A manter-se este modelo, o Governo cauciona uma ideia de que os concursos de apoio ao cinema são uma distribuição automática de dinheiros públicos àqueles que se revelem mais fortes ou influentes.

O compromisso com um “reforço claro do investimento na cultura" no OE 2017 manifestado recentemente em declarações públicas pelo Sr. Primeiro-Ministro, Dr. António Costa, só pode ser saudado pelos agentes culturais, acossados desde há muito por trabalharem num sector cronicamente subfinanciado.

No entanto, esta aposta só será consequente se o Governo a fizer acompanhar, sem tropeços ou embaraços, de uma política cultural reconhecível, com linhas de orientação claras e regras de participação idóneas e transparentes, e com entidades públicas capazes de a executar.

O processo de nomeação de júris para os concursos públicos de apoio ao cinema que, desde 2014, a atual Direção do Instituto do Cinema e Audiovisual (ICA) executou, na vigência do anterior Governo, é um exemplo de como a aposta do Governo pode tropeçar, caso o pretenda manter. Senão vejamos: os nomes dos júris desses concursos têm sido propostos ao ICA pelos seus próprios potenciais beneficiários (associações profissionais, representantes das televisões, representantes dos operadores de audiovisual, personalidades convidadas, todos com assento na SECA – Secção Especializada do Cinema e Audiovisual do Conselho Nacional de Cultura). Neste processo, o ICA reserva-se o papel de promover a reunião desses elementos, secretariar as votações e enviar a lista final para o gabinete do responsável pela tutela da Cultura para homologação.

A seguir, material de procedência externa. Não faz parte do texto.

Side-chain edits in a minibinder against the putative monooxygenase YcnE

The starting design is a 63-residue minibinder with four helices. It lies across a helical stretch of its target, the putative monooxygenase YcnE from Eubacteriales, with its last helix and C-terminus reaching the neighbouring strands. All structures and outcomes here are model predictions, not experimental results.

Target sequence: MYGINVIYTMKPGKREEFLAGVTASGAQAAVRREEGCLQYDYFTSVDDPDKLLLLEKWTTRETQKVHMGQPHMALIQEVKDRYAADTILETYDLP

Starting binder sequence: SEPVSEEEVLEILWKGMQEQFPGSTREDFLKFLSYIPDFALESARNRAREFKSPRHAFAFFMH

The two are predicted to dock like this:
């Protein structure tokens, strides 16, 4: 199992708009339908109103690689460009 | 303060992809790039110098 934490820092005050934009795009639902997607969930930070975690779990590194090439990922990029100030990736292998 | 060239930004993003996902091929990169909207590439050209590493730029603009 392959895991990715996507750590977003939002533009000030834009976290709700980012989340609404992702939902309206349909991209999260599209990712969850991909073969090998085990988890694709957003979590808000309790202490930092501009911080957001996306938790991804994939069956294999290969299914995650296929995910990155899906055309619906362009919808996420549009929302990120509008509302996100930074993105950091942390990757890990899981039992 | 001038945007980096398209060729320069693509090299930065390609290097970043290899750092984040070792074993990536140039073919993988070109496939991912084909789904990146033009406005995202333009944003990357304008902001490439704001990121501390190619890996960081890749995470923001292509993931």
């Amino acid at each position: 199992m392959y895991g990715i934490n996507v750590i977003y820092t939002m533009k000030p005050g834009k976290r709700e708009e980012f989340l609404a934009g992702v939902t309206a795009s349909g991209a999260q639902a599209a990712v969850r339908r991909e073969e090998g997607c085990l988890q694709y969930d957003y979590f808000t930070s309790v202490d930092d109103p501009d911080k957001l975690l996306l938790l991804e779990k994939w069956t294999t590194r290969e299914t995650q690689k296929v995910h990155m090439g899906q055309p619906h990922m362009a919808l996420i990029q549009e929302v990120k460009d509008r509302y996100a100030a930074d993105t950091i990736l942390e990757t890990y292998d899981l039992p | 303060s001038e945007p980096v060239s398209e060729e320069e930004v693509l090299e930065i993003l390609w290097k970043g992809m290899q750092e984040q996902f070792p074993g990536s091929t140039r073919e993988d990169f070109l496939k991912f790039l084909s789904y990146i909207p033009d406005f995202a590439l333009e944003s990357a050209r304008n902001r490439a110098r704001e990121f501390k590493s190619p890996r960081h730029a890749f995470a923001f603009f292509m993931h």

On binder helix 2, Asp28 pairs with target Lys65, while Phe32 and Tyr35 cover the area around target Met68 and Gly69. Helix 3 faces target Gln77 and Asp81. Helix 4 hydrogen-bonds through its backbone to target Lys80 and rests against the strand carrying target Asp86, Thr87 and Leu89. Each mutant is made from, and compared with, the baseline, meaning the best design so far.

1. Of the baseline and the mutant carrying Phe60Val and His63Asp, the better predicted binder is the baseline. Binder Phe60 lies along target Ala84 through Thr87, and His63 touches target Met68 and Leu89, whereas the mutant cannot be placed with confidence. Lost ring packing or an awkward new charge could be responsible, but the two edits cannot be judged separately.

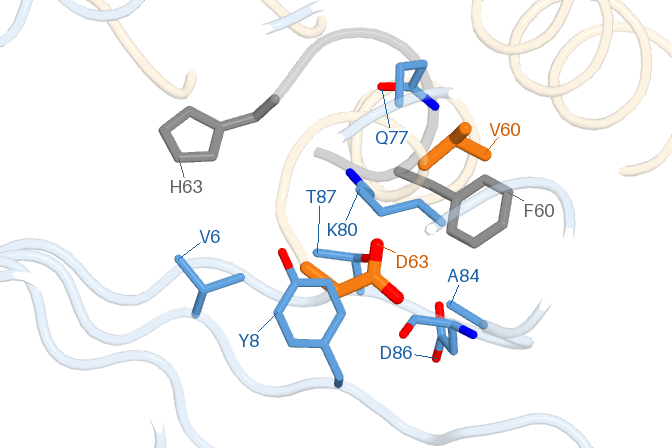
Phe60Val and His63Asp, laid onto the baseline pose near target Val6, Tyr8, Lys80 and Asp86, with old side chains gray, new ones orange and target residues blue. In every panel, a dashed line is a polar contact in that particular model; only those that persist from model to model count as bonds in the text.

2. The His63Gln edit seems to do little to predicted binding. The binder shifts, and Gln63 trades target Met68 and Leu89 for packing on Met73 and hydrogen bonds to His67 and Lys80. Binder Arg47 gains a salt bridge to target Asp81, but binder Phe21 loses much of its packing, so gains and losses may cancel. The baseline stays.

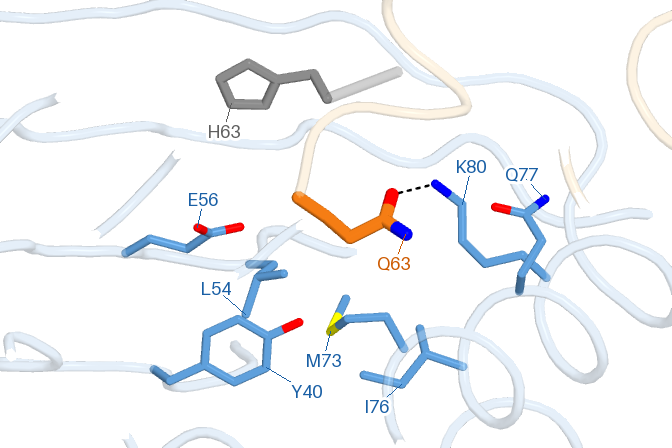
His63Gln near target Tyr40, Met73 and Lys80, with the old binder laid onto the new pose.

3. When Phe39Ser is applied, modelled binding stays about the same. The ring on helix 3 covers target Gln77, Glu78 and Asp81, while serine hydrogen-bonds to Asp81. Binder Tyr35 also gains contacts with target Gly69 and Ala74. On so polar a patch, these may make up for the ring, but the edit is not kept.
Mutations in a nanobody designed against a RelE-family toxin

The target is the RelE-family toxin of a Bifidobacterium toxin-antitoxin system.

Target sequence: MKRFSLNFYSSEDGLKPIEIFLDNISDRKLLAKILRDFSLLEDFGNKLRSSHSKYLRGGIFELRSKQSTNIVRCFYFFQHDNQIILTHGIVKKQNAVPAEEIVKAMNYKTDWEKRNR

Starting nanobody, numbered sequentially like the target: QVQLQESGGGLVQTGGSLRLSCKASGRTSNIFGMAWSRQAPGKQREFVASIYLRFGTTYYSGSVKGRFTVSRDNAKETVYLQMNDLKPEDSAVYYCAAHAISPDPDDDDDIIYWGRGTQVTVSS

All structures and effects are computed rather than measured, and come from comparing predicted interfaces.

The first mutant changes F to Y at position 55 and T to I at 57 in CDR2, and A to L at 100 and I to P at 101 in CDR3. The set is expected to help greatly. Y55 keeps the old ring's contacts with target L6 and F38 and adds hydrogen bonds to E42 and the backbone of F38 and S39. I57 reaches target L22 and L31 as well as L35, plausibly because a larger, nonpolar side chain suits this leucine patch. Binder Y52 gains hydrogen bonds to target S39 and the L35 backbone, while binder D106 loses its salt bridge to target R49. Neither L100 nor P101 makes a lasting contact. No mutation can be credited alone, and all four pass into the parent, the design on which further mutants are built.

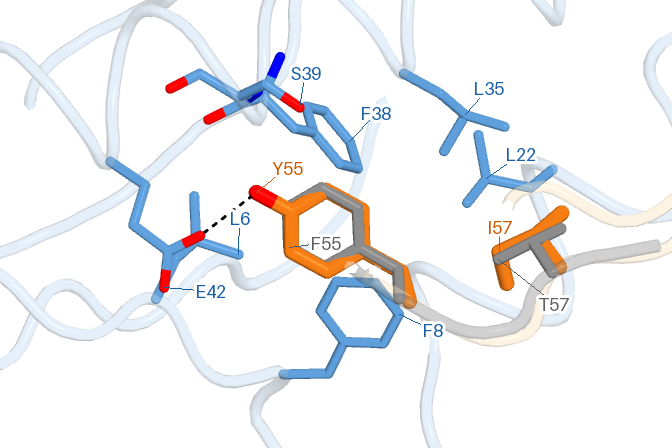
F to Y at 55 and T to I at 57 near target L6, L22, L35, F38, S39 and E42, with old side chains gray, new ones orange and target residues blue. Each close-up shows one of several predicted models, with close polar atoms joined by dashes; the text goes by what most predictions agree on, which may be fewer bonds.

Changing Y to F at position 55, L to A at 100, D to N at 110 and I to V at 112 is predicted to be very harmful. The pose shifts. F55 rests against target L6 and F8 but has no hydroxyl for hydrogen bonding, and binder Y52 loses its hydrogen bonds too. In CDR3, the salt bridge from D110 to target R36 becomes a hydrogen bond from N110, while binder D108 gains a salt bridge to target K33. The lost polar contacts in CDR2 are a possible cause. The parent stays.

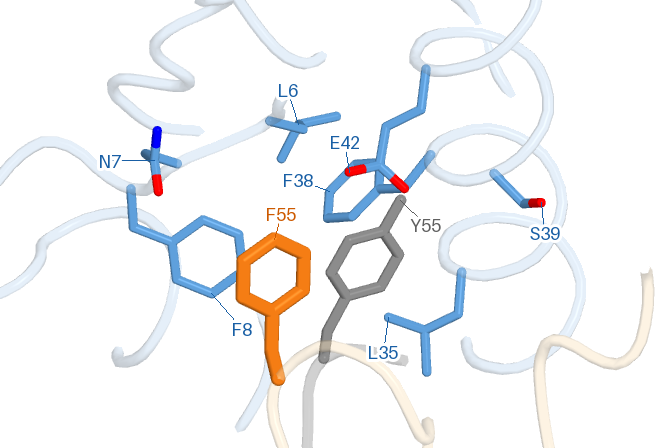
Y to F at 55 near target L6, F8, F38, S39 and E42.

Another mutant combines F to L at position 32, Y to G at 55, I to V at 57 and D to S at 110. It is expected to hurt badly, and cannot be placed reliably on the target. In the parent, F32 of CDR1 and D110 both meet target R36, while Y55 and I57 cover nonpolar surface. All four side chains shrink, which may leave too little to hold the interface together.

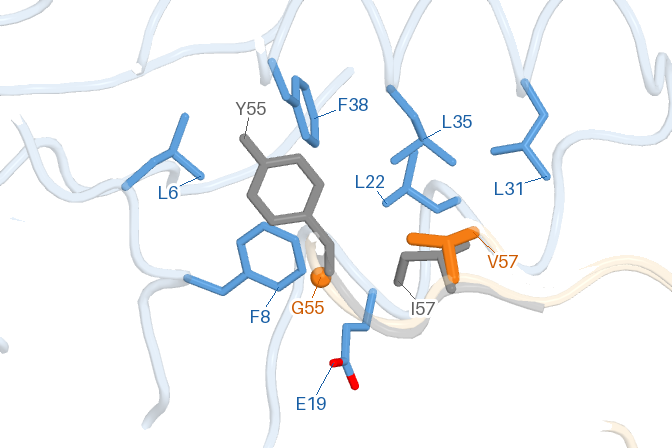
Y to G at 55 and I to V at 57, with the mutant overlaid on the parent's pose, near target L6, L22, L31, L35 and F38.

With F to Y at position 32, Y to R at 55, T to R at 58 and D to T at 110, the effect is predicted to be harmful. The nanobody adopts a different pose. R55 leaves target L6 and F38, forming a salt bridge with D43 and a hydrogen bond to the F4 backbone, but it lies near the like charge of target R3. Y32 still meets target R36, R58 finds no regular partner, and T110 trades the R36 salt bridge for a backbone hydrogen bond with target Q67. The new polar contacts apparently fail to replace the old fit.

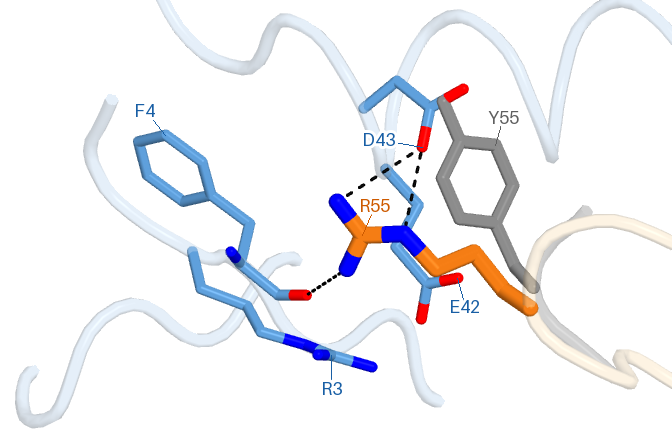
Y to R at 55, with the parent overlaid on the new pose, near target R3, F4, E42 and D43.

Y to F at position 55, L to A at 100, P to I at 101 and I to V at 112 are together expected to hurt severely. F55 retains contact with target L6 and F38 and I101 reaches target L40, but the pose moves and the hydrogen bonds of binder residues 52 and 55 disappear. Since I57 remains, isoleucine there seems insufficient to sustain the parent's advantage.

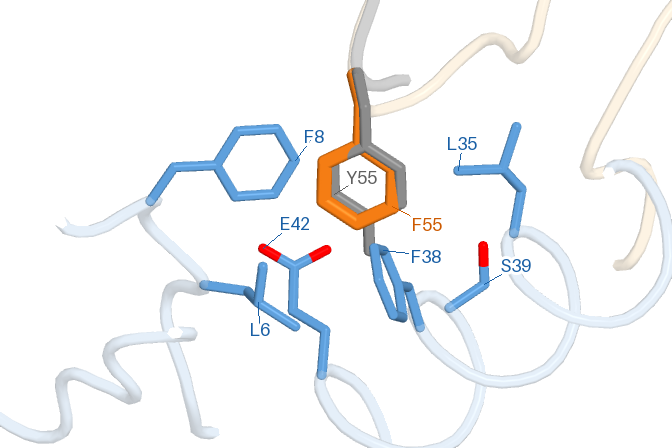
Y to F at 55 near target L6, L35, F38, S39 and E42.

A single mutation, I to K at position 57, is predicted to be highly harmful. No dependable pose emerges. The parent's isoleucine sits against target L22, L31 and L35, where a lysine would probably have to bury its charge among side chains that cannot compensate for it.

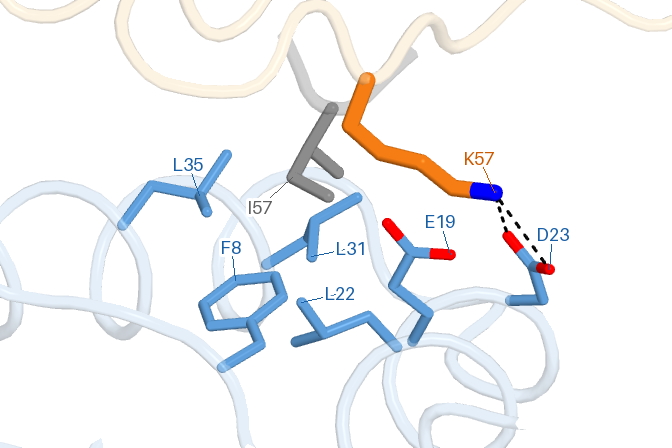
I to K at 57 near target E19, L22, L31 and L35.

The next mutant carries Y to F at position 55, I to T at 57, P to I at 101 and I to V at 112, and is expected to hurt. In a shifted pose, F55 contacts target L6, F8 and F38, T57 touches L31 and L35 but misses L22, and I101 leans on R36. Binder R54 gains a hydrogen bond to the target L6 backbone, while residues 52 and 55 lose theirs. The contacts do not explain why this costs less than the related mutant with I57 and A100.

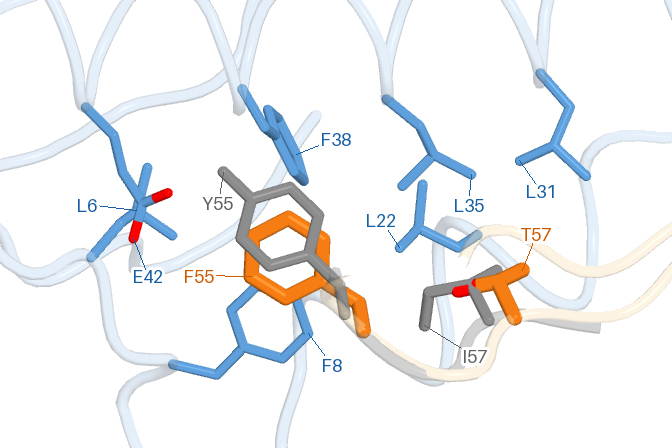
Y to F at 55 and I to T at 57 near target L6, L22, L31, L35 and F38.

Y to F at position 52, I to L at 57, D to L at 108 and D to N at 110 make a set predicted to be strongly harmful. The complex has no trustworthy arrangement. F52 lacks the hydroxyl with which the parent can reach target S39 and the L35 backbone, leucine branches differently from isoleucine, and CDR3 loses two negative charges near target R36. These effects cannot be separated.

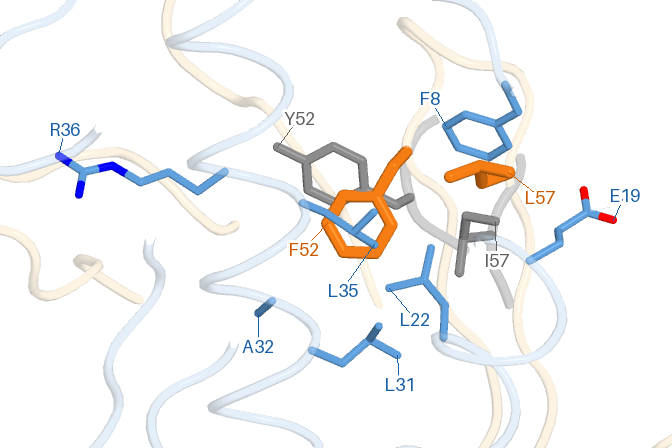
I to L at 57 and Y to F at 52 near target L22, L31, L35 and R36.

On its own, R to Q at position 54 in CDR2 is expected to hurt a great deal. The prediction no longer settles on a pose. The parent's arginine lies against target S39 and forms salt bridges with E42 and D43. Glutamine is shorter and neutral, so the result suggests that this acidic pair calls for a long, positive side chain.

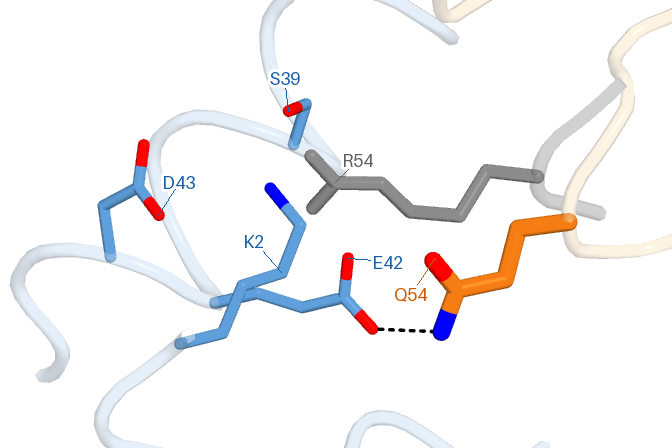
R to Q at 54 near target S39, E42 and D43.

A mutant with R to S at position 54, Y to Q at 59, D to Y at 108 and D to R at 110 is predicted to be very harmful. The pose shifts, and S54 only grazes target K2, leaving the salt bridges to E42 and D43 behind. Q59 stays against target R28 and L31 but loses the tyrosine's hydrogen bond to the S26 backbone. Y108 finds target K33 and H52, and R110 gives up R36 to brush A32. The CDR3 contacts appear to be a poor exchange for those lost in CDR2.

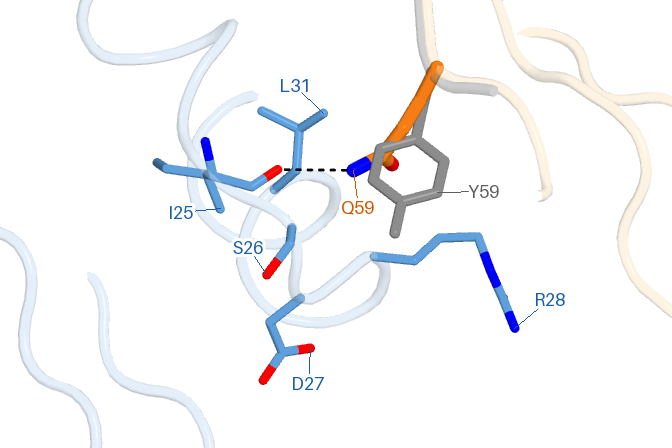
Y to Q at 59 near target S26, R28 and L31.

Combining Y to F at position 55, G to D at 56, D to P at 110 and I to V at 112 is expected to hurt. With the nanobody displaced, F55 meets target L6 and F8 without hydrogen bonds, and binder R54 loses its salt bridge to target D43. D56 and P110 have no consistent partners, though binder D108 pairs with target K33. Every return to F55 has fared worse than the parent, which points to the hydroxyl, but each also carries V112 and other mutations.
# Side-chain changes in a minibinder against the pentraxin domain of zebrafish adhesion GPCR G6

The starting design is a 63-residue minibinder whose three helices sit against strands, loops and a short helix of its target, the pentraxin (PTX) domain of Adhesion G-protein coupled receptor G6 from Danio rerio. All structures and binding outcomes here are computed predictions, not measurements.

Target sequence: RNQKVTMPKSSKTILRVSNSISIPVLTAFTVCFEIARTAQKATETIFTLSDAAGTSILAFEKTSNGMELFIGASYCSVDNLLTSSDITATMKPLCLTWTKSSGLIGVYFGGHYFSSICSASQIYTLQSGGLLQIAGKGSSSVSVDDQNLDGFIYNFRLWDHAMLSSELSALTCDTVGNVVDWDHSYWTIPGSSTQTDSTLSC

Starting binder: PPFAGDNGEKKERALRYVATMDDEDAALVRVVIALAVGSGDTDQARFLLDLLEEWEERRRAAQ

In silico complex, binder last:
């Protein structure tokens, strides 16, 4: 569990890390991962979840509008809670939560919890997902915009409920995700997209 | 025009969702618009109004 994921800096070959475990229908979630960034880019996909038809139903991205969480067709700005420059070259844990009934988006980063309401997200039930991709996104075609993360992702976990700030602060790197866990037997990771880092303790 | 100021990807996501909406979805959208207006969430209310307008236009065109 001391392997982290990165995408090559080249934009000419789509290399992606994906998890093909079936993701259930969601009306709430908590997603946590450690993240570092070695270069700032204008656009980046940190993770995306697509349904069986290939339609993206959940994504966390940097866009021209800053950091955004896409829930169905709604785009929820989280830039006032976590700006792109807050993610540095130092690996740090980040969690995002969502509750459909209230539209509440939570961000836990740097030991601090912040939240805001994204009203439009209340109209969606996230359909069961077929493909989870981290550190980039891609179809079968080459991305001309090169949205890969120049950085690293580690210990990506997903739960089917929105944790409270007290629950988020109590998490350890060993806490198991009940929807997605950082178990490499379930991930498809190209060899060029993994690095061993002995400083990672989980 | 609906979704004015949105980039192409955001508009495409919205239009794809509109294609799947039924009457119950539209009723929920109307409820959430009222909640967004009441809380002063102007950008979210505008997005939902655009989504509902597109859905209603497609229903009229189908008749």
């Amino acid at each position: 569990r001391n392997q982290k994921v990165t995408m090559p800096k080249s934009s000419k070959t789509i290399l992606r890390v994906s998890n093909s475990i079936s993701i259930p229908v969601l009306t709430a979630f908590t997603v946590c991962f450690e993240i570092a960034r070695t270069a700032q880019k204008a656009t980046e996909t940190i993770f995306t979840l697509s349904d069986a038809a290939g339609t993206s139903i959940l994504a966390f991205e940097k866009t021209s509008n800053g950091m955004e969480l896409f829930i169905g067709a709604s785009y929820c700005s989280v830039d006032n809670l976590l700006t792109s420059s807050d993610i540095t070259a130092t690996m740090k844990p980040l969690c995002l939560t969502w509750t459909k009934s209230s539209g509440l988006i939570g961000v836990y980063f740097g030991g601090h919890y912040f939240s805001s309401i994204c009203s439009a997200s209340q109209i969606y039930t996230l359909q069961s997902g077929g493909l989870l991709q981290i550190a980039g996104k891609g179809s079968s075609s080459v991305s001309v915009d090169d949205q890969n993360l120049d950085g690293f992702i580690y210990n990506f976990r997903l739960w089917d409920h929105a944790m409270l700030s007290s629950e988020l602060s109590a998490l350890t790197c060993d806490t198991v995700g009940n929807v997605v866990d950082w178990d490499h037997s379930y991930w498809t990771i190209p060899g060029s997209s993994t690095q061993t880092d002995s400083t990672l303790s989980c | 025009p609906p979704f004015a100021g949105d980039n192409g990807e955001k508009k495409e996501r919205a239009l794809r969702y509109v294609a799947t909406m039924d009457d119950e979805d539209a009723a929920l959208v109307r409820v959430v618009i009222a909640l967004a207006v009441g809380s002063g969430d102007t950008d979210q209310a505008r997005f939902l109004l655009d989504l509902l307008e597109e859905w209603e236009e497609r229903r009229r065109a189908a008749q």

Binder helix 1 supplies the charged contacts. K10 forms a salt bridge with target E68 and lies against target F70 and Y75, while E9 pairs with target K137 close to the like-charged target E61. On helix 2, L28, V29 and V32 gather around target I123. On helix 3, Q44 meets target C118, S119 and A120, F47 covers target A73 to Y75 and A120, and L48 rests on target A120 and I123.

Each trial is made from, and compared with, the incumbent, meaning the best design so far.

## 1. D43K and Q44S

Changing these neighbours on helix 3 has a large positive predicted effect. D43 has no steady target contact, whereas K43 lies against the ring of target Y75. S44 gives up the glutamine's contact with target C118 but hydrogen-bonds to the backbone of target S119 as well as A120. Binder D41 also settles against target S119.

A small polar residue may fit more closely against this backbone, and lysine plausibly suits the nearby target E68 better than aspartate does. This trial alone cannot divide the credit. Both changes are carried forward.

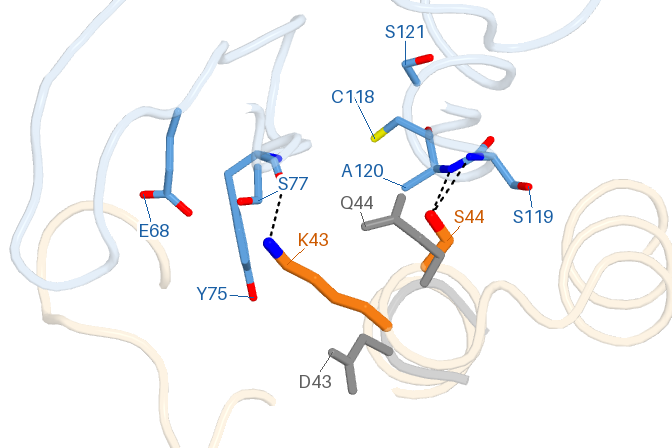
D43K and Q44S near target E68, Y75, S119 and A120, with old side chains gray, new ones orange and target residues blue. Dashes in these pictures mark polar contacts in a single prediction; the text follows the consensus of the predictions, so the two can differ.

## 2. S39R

Desta prática, resultou um insuportável ambiente de suspeição sobre decisões de apoio tomadas por júris cujo perfil, na sua ampla maioria, está muito longe dos requisitos que a Lei estabelece: “personalidades com reconhecido currículo, capacidade, idoneidade e com manifesto mérito cultural e competência para o desempenho da atividade de jurado".

Desde 2014, os abaixo-assinados e uma representativa maioria de agentes do cinema, têm-se manifestado contra a perversidade deste processo, invocando duas razões de fundo para tal:

1) a participação ativa no processo de decisões sobre apoio ao cinema de entidades privadas com interesses de mercado é incompatível com qualquer ideia de política cultural promovida pelo Estado - justificada na origem precisamente pelo reconhecimento da necessidade de regulação de mercado - visando criar condições para a existência de filmes que, pelo facto de não seguirem regras instituídas de modelos industriais, dificilmente reuniriam os meios para se concretizar;

2) manifesta impossibilidade de garantir a equidistância necessária para julgar os projetos se sobre os membros do júri - apadrinhados por cada um dos seus proponentes - não recair inevitável suspeita de que estão ali para defender o interesse direto de quem os nomeou.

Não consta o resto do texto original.